От ярости и возмущения я вскочил, опрокинул стакан минералки на пиджак, на брюки, стал промокать салфетками. Горя рассмеялась. Беззлобно, необидно, но всё ж таки колко.

– Ну, и глуп же ты, старче. Земля наша – баба и есть. Каждые 28 лет – а день Земли, это наш год, – так вот: каждые 28 дней-годов Земля обновления требует. Чтобы всё старое, гадкое, ненужное схлынуло, а новое в положенный срок пришло. В общем: успение-воскрешение и сразу – новая жизнь! Вот оно как. В привычном обиходе, час за часом, день за днём, малая Евангельская история, для вразумления всех сирых и обиженных, на Земле затевается. Только почти никто её не видит, не слышит! И война любая, тоже, как баба: но только крикливая, грубо крашеная, капризная! Правда, и помощницей может стать, и любовницей для тех, кто смерти не боится.
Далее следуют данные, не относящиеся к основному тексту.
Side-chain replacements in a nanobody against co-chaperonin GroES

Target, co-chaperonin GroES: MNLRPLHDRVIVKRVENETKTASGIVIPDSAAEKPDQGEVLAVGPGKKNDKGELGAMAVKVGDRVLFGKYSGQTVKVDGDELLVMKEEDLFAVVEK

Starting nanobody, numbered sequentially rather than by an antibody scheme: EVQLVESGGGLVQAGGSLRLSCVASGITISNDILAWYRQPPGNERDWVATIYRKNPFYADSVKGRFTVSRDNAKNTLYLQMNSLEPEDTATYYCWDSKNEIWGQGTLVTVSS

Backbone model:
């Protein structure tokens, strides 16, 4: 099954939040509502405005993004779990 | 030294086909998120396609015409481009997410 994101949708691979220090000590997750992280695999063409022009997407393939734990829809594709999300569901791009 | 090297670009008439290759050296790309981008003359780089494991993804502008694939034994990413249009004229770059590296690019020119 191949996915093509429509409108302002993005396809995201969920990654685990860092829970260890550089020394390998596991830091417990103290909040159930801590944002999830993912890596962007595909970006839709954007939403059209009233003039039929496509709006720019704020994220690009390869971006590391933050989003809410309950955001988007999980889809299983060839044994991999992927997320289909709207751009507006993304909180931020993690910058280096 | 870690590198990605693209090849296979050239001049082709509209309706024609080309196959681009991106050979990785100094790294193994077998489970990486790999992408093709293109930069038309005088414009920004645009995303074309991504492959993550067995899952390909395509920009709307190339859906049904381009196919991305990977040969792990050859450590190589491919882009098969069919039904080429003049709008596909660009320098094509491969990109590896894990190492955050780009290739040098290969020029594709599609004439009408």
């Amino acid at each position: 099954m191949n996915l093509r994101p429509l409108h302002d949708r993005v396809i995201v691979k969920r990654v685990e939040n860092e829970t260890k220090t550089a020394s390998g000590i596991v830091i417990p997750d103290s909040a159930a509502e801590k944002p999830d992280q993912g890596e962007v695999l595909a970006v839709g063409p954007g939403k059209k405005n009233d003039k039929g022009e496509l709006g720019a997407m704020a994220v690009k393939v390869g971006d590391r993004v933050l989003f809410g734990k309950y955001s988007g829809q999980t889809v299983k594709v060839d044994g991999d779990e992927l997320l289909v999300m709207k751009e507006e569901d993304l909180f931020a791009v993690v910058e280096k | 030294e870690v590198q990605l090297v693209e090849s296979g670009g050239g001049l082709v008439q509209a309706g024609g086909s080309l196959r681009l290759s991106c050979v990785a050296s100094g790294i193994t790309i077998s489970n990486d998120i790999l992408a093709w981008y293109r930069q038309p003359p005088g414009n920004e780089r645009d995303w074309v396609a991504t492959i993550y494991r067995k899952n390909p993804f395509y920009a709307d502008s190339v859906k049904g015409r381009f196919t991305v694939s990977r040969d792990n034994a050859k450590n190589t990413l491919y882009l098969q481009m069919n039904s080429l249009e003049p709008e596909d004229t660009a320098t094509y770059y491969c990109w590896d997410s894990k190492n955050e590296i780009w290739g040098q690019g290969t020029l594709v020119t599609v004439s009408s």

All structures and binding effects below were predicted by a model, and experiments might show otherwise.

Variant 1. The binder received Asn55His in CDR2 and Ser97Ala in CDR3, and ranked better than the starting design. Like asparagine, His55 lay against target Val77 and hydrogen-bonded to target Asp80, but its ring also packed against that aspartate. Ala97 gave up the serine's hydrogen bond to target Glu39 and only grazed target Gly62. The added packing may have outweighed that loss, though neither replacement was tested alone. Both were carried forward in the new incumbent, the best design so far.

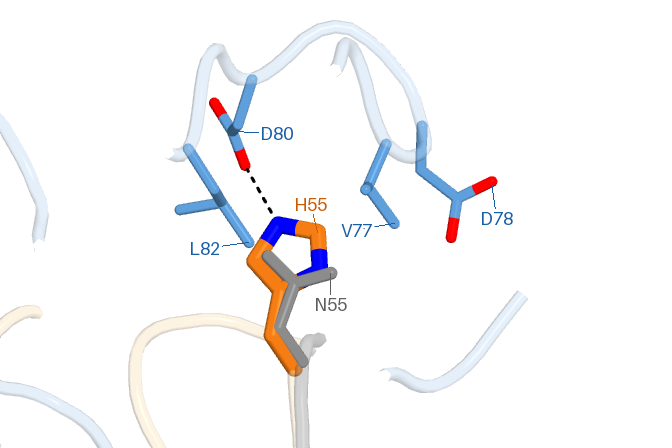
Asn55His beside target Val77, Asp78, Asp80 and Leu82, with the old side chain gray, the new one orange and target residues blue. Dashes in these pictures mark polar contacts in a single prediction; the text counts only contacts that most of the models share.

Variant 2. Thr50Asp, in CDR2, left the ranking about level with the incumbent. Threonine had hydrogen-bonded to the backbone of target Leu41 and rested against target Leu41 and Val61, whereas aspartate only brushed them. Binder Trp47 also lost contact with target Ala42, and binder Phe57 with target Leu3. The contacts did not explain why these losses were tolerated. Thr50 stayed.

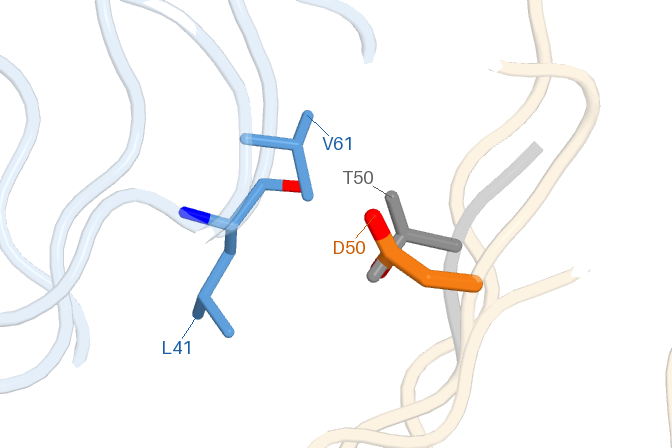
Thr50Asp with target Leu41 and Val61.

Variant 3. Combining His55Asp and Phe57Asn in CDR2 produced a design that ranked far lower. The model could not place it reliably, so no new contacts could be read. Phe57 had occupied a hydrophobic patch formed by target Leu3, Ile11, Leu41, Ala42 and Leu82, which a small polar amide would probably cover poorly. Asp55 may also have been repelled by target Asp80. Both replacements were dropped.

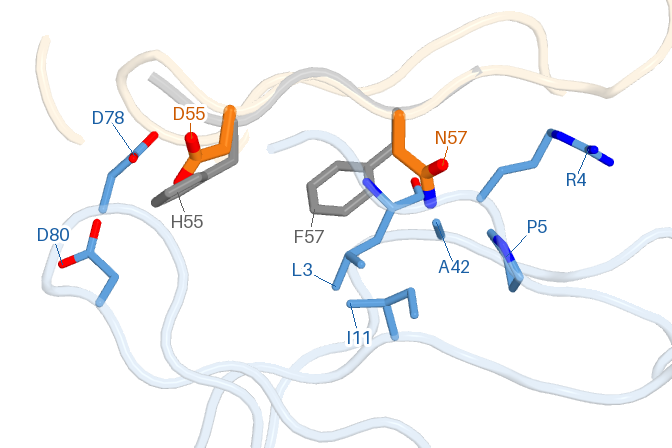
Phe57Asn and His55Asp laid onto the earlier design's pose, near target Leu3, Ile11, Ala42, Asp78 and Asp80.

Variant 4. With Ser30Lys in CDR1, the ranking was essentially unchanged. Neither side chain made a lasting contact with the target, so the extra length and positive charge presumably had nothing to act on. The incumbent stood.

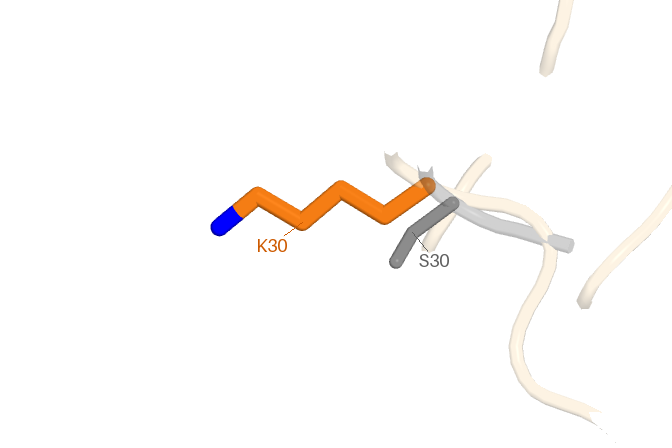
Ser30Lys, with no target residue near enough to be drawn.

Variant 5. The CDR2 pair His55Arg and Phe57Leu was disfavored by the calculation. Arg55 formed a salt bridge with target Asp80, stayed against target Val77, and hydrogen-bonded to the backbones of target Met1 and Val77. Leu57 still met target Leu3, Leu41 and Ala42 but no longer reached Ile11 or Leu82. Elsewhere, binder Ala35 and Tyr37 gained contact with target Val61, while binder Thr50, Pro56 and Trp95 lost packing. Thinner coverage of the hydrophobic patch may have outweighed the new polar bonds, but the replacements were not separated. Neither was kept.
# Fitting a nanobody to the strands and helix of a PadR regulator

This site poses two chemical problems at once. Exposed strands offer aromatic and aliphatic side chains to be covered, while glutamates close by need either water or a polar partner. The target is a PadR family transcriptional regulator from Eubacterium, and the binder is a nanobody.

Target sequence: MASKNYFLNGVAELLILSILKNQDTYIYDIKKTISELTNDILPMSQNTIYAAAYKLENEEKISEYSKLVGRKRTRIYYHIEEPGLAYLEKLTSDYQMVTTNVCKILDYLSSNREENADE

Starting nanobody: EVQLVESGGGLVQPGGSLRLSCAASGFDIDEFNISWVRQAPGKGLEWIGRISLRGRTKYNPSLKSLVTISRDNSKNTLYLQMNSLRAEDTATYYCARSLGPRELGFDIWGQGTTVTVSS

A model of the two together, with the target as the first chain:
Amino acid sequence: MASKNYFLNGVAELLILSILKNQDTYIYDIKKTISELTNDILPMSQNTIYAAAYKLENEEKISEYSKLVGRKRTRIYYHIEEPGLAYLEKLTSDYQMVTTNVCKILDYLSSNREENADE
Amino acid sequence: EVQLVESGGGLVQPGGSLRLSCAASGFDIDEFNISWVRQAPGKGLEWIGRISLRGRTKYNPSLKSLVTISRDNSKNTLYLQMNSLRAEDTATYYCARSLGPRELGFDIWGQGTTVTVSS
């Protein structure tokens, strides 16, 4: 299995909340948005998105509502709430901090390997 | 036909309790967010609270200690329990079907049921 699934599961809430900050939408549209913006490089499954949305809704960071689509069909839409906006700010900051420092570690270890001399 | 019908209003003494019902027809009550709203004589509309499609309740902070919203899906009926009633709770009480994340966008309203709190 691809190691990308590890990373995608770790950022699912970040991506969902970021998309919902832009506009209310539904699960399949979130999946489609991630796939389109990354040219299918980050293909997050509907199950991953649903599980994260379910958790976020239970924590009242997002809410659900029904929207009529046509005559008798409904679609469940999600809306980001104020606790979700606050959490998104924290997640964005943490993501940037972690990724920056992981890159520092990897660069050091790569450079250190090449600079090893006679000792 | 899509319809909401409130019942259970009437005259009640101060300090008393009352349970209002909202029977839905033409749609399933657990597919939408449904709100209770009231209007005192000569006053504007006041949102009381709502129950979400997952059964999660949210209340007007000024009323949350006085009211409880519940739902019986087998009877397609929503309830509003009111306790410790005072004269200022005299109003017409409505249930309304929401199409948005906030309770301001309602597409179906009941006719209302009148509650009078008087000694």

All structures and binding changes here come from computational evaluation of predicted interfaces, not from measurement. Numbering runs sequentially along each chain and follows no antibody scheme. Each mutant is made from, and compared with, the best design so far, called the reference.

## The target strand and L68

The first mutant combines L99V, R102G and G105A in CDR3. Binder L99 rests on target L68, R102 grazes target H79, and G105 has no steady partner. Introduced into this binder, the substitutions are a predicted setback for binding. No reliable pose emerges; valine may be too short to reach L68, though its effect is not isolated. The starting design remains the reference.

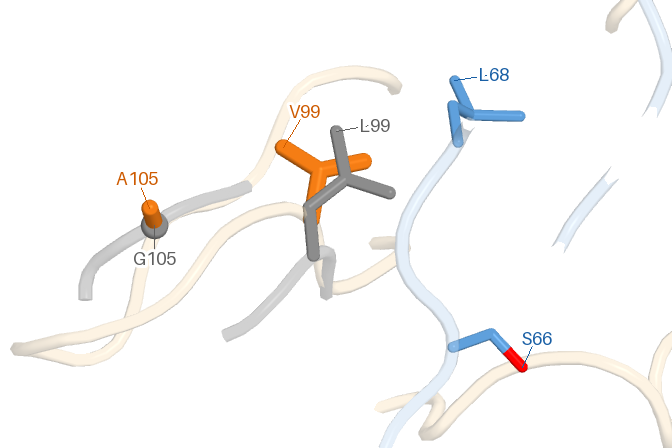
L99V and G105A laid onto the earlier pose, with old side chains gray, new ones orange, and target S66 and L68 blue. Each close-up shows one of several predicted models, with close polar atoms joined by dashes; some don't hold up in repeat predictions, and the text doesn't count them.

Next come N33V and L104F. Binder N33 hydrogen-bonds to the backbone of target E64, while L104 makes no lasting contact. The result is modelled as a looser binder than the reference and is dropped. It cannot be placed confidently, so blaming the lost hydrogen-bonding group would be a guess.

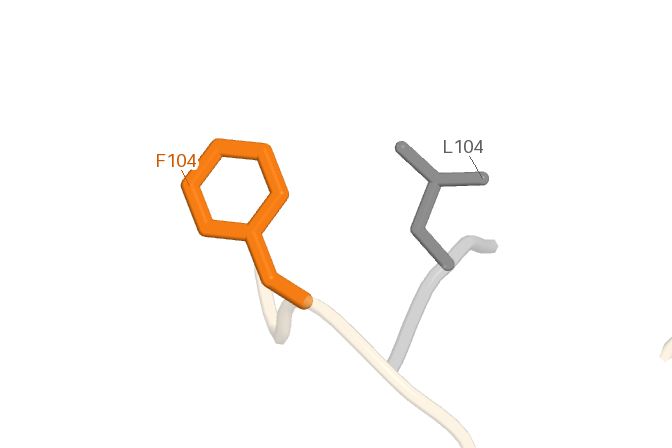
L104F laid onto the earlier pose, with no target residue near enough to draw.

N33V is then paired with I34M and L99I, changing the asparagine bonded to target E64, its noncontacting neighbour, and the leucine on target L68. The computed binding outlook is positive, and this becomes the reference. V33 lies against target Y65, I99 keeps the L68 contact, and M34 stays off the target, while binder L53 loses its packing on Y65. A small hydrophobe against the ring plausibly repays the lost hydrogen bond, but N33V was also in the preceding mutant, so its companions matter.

Короче. Война, как рвотная судорога: с болью и отвращением переносишь, а рвота выхлестнет, – и сразу полёт души! Быстрый, в пятнадцать махов! Как у «Сармата» или «Авангарда». С такой скоростью я б и сама пронеслась поверх вас, олухов царя небесного. Глянула б только разок – и уже назад к вам не вернулась. Но есть и хорошая новость. Война сама себя расходует. И не заметишь, а она уже кончилась: сперва в умах, потом на поле боя. Но самое главное: есть кое-что поважней войны!